Con un gesto mecánico, reparó el defecto en un atavío por lo demás impecable mientras caminábamos por la calle, pero no llegó a sonreír porque estaba demasiado concentrado en lo que quería decir.
—Subamos por aquí —dijo, al tiempo que me guiaba para doblar una esquina—. El comedor de Hook está a la vuelta de la esquina. Si quiere, puede echarle un vistazo a la chica. Tiene el mismo tamaño y la misma complexión que Nancy Regan, pero nada más. Es un buen bicho y probablemente la despidieron de su último trabajo por tirar el chicle en la sopa.
—De acuerdo. Eso la descarta. Bueno, ¿qué andas pensando?

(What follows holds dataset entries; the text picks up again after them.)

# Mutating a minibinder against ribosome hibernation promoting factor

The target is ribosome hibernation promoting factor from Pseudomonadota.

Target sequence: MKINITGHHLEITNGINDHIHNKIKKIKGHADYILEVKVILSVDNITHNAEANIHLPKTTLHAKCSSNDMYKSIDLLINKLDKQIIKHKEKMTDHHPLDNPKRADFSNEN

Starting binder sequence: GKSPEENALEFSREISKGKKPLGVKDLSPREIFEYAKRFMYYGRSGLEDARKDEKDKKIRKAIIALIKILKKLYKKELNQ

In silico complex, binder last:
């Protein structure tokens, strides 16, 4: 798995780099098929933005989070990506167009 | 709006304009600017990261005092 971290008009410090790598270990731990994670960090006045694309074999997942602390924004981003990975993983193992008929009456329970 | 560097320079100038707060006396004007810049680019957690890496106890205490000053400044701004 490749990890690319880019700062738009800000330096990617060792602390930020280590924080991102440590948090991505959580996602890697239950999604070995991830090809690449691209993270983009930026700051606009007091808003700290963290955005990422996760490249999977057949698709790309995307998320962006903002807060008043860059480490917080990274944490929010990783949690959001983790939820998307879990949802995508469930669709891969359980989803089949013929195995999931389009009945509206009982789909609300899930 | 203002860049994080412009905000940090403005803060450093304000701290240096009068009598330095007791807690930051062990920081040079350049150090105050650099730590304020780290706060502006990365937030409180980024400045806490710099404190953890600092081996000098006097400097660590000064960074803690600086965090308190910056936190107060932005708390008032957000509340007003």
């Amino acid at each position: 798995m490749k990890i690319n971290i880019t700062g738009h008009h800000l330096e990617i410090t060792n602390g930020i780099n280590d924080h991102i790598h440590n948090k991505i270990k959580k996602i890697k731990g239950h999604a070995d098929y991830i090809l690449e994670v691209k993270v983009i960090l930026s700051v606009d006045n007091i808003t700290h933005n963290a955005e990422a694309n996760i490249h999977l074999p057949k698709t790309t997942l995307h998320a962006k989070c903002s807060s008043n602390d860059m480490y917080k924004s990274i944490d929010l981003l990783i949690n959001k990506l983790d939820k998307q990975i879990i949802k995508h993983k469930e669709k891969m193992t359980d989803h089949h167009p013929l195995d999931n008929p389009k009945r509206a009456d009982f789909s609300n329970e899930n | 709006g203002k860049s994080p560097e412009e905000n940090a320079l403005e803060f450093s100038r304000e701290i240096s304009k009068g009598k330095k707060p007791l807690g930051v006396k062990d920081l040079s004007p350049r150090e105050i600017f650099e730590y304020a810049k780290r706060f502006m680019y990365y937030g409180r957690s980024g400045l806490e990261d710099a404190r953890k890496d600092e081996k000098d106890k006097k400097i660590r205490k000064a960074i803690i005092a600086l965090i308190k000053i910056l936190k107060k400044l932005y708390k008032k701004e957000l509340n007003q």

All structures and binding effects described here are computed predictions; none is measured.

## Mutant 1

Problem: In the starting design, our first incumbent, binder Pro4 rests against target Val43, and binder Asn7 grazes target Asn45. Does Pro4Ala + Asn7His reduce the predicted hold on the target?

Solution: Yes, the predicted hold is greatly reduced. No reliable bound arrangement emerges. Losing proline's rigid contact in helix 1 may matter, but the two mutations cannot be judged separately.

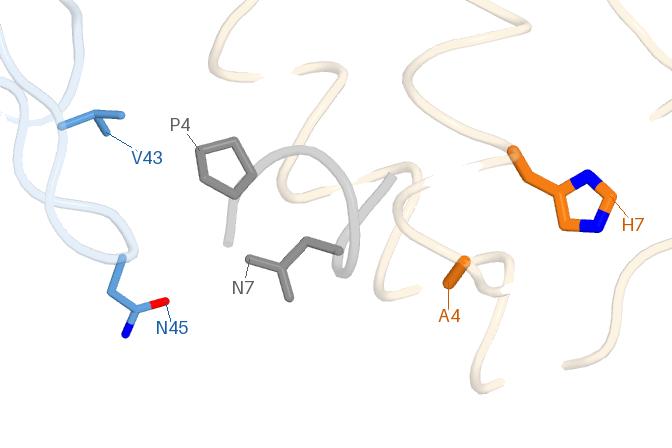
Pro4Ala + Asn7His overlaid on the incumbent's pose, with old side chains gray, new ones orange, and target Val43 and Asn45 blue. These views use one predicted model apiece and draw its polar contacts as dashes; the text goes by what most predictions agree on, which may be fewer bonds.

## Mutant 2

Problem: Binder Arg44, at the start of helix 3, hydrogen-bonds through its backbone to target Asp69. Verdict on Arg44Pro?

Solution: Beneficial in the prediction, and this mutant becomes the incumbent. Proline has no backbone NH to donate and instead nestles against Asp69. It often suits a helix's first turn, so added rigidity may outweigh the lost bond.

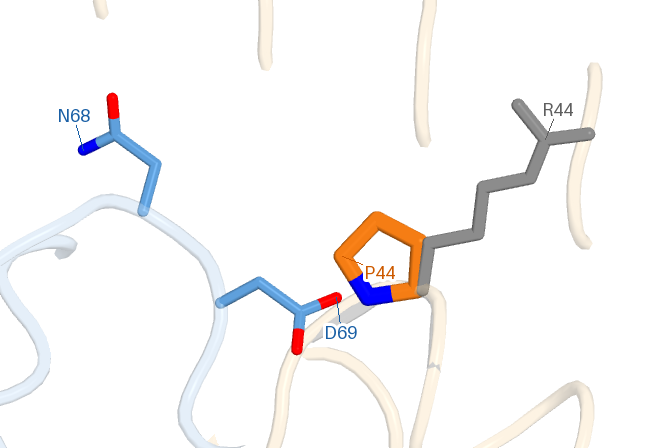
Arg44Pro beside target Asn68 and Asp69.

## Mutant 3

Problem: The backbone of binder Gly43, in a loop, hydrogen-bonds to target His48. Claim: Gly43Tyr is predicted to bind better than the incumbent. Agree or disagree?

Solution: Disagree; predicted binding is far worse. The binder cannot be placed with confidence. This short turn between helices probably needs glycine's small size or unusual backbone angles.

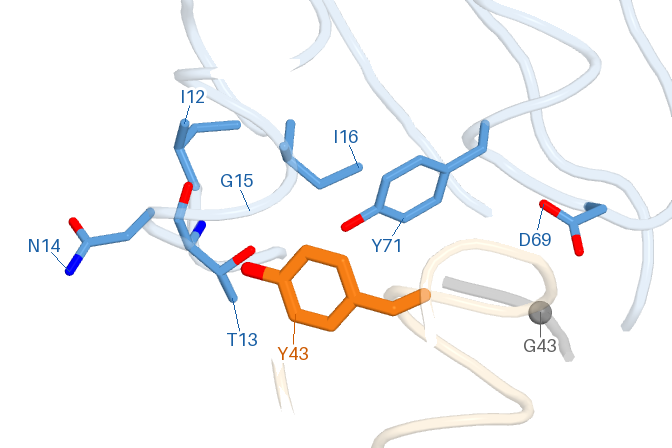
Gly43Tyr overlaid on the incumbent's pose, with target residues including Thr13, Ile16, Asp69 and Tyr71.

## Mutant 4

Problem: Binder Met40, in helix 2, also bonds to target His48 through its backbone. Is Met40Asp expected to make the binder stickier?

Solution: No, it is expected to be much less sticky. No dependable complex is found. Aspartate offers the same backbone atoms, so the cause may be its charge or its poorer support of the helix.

—Después de verla me he ido de vuelta al ferry. Cuando todavía estaba a dos manzanas ha llegado un barco. Dos hombres que viajaban en él han subido por la calle. Eran griegos, bastante jóvenes, duros, aunque ordinarios. No tenía por qué prestarles demasiada atención. Sin embargo, como Papadopoulos es griego, obviamente hemos tenido algún interés por sus compatriotas, así que he echado un vistazo a esos dos. Iban discutiendo algo mientras caminaban, no en voz alta, pero sí con mala cara. Al pasar junto a mí, el que iba por el lado del bordillo ha dicho: «Le digo que ya han pasado veintinueve días».

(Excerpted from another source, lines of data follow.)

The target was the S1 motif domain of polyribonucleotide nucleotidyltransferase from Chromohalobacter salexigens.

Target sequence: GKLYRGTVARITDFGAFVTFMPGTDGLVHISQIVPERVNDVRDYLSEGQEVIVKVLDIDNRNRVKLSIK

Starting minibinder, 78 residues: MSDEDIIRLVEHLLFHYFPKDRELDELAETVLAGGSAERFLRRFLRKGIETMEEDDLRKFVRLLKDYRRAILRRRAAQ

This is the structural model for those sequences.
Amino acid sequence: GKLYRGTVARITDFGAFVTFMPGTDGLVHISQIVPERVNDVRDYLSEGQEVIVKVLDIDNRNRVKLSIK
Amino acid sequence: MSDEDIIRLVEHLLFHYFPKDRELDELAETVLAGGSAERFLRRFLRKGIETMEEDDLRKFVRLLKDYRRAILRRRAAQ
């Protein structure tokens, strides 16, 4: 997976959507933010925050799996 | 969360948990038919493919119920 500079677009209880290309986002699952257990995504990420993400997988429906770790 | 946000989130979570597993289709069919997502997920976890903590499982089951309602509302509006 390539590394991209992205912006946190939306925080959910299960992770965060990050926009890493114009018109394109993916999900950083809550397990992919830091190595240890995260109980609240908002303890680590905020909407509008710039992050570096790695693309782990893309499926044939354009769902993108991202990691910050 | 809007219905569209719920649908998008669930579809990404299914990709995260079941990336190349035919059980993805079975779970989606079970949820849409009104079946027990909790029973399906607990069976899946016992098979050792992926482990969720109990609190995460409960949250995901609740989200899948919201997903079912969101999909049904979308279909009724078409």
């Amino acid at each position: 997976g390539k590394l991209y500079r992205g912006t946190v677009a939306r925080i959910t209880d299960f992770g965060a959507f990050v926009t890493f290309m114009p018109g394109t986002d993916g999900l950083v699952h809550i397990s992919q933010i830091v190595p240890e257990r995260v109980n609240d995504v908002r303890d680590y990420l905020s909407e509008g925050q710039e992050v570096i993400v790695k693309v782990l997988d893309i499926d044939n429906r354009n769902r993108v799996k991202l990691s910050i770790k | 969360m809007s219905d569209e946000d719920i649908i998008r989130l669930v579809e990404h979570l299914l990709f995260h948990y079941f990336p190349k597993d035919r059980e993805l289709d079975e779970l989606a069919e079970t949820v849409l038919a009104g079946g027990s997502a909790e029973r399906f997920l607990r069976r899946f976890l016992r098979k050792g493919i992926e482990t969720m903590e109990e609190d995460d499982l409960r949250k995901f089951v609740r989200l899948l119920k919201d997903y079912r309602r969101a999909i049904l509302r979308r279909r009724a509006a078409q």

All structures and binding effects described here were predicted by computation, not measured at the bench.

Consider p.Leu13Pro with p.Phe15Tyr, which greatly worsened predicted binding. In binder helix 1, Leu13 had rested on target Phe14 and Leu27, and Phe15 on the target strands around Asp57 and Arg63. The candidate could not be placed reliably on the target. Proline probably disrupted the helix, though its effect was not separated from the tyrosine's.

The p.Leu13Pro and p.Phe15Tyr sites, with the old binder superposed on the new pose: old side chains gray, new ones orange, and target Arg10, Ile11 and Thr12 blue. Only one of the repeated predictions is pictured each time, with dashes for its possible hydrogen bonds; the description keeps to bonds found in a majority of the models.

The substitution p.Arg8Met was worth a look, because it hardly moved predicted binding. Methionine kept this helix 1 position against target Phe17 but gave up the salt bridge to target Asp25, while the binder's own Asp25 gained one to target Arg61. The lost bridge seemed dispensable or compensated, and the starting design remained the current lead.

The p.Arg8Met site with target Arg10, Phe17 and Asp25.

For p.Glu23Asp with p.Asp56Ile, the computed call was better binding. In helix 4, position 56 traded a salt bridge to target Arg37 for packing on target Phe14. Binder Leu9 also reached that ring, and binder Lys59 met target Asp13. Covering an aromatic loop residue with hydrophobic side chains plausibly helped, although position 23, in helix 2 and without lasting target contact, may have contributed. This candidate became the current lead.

»Veintinueve días. He hecho la cuenta atrás y hace justo veintinueve días que empezamos a buscar a Papadopoulos. Él es griego y esos tipos también. Al terminar la cuenta me he dado media vuelta y he empezado a seguirlos. Me han hecho cruzar toda la ciudad y subir por la colina de más allá. Han ido a una casita que no debía de tener más de tres habitaciones, aislada en un claro del bosque. Había un cartel de “En venta”, las ventanas no tenían cortinas y no había señal alguna de que la casa estuviera ocupada, aunque en el terreno que se extendía ante la puerta trasera había un espacio húmedo, como si alguien hubiera vaciado un cubo de agua, o una olla.
»Me he quedado en la maleza hasta que ha oscurecido un poco. Entonces me he acercado. Podía oír a los de dentro, pero no veía nada por las ventanas. Están todas tapadas con paneles. Al cabo de un rato han salido los dos tipos, hablando con alguien que seguía dentro en un idioma incomprensible para mí. La puerta ha seguido abierta hasta que los dos hombres se han perdido de vista por el sendero, o sea que no podía seguirlos sin que me viera el que quedaba dentro.
»Entonces se ha cerrado la puerta y he oído gente que se movía en el interior, o quizá solo era una persona, pero olía a comida y salía humo por la chimenea. He esperado mucho, mucho rato, y no ha pasado nada y entonces he pensado que sería mejor ponerme en contacto con usted.
—Parece interesante —concedí.
Estábamos pasando bajo una farola. Jack me puso una mano en el brazo para detenerme y sacó algo de un bolsillo del abrigo:
—¡Mire!
Me lo pasó. Era un trozo de tela azul chamuscada. Podía ser un resto de un sombrero de mujer medio quemado. Lo examiné a la luz de la farola y luego encendí mi linterna para verlo más de cerca.
—Lo he encontrado detrás de la casita cuando estaba curioseando —dijo Jack— y…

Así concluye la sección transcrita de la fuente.